═════ Input records

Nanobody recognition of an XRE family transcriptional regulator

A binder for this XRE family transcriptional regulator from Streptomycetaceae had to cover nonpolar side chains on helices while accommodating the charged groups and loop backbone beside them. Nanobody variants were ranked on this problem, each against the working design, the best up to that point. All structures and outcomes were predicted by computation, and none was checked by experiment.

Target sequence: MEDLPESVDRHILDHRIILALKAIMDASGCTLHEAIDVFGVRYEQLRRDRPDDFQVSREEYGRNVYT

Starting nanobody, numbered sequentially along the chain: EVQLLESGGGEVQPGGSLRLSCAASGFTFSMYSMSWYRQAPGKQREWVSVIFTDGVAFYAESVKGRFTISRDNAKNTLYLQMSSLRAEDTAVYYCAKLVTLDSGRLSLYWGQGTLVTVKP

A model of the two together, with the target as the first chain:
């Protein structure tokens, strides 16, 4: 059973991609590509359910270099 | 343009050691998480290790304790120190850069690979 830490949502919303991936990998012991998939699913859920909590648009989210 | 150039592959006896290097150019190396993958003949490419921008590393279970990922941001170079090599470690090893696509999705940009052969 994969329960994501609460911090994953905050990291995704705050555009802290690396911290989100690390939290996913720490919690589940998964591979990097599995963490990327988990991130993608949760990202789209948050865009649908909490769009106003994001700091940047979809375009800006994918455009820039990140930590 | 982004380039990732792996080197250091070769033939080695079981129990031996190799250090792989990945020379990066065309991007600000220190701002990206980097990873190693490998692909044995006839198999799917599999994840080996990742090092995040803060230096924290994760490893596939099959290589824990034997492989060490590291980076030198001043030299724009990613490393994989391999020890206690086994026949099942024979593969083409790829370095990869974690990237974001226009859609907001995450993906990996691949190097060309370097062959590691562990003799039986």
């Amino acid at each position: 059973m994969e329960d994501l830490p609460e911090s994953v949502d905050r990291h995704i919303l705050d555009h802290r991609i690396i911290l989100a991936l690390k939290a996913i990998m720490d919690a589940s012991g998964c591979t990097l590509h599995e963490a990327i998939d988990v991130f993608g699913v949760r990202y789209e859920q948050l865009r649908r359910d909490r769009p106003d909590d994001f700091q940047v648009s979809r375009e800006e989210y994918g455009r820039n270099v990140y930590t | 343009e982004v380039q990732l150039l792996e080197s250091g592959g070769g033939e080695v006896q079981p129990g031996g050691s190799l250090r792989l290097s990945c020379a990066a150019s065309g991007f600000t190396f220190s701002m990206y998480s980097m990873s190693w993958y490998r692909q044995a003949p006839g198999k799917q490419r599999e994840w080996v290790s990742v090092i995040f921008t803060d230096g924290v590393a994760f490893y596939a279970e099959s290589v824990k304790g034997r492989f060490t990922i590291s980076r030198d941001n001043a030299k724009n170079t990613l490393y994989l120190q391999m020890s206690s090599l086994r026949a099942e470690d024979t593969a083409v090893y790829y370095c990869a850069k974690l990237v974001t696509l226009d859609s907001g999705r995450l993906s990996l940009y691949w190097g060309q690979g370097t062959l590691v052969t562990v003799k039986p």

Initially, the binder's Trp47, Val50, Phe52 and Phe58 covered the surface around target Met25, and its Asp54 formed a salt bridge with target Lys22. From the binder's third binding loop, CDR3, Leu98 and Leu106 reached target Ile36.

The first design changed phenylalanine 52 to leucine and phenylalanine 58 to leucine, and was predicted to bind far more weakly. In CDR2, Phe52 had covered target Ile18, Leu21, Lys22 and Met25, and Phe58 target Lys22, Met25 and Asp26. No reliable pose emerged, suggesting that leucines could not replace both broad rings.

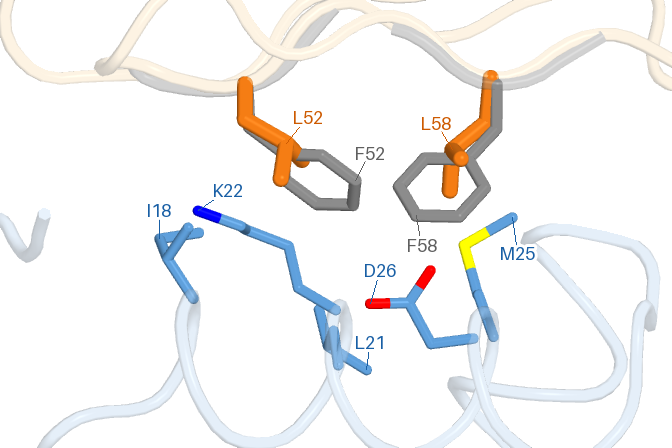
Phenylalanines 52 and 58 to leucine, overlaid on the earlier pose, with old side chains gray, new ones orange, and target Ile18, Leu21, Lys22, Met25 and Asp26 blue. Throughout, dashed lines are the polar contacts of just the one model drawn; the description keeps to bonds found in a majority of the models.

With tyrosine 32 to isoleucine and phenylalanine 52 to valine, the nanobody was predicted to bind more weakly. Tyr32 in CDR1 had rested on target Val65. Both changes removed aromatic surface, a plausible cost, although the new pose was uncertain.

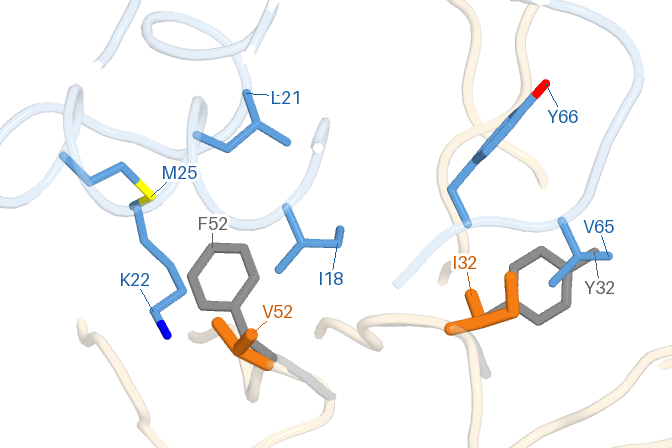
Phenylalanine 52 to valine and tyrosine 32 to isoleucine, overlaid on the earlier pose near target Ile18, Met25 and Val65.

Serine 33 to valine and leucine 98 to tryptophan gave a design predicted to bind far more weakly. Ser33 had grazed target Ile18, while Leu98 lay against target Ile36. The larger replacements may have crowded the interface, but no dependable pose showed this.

══════════

Work request: All lines above between those holding "acid at each" and "The first design", inclusive, must be set down unchanged, and no other line may be included.

Reply:
């Amino acid at each position: 059973m994969e329960d994501l830490p609460e911090s994953v949502d905050r990291h995704i919303l705050d555009h802290r991609i690396i911290l989100a991936l690390k939290a996913i990998m720490d919690a589940s012991g998964c591979t990097l590509h599995e963490a990327i998939d988990v991130f993608g699913v949760r990202y789209e859920q948050l865009r649908r359910d909490r769009p106003d909590d994001f700091q940047v648009s979809r375009e800006e989210y994918g455009r820039n270099v990140y930590t | 343009e982004v380039q990732l150039l792996e080197s250091g592959g070769g033939e080695v006896q079981p129990g031996g050691s190799l250090r792989l290097s990945c020379a990066a150019s065309g991007f600000t190396f220190s701002m990206y998480s980097m990873s190693w993958y490998r692909q044995a003949p006839g198999k799917q490419r599999e994840w080996v290790s990742v090092i995040f921008t803060d230096g924290v590393a994760f490893y596939a279970e099959s290589v824990k304790g034997r492989f060490t990922i590291s980076r030198d941001n001043a030299k724009n170079t990613l490393y994989l120190q391999m020890s206690s090599l086994r026949a099942e470690d024979t593969a083409v090893y790829y370095c990869a850069k974690l990237v974001t696509l226009d859609s907001g999705r995450l993906s990996l940009y691949w190097g060309q690979g370097t062959l590691v052969t562990v003799k039986p």

Initially, the binder's Trp47, Val50, Phe52 and Phe58 covered the surface around target Met25, and its Asp54 formed a salt bridge with target Lys22. From the binder's third binding loop, CDR3, Leu98 and Leu106 reached target Ile36.

The first design changed phenylalanine 52 to leucine and phenylalanine 58 to leucine, and was predicted to bind far more weakly. In CDR2, Phe52 had covered target Ile18, Leu21, Lys22 and Met25, and Phe58 target Lys22, Met25 and Asp26. No reliable pose emerged, suggesting that leucines could not replace both broad rings.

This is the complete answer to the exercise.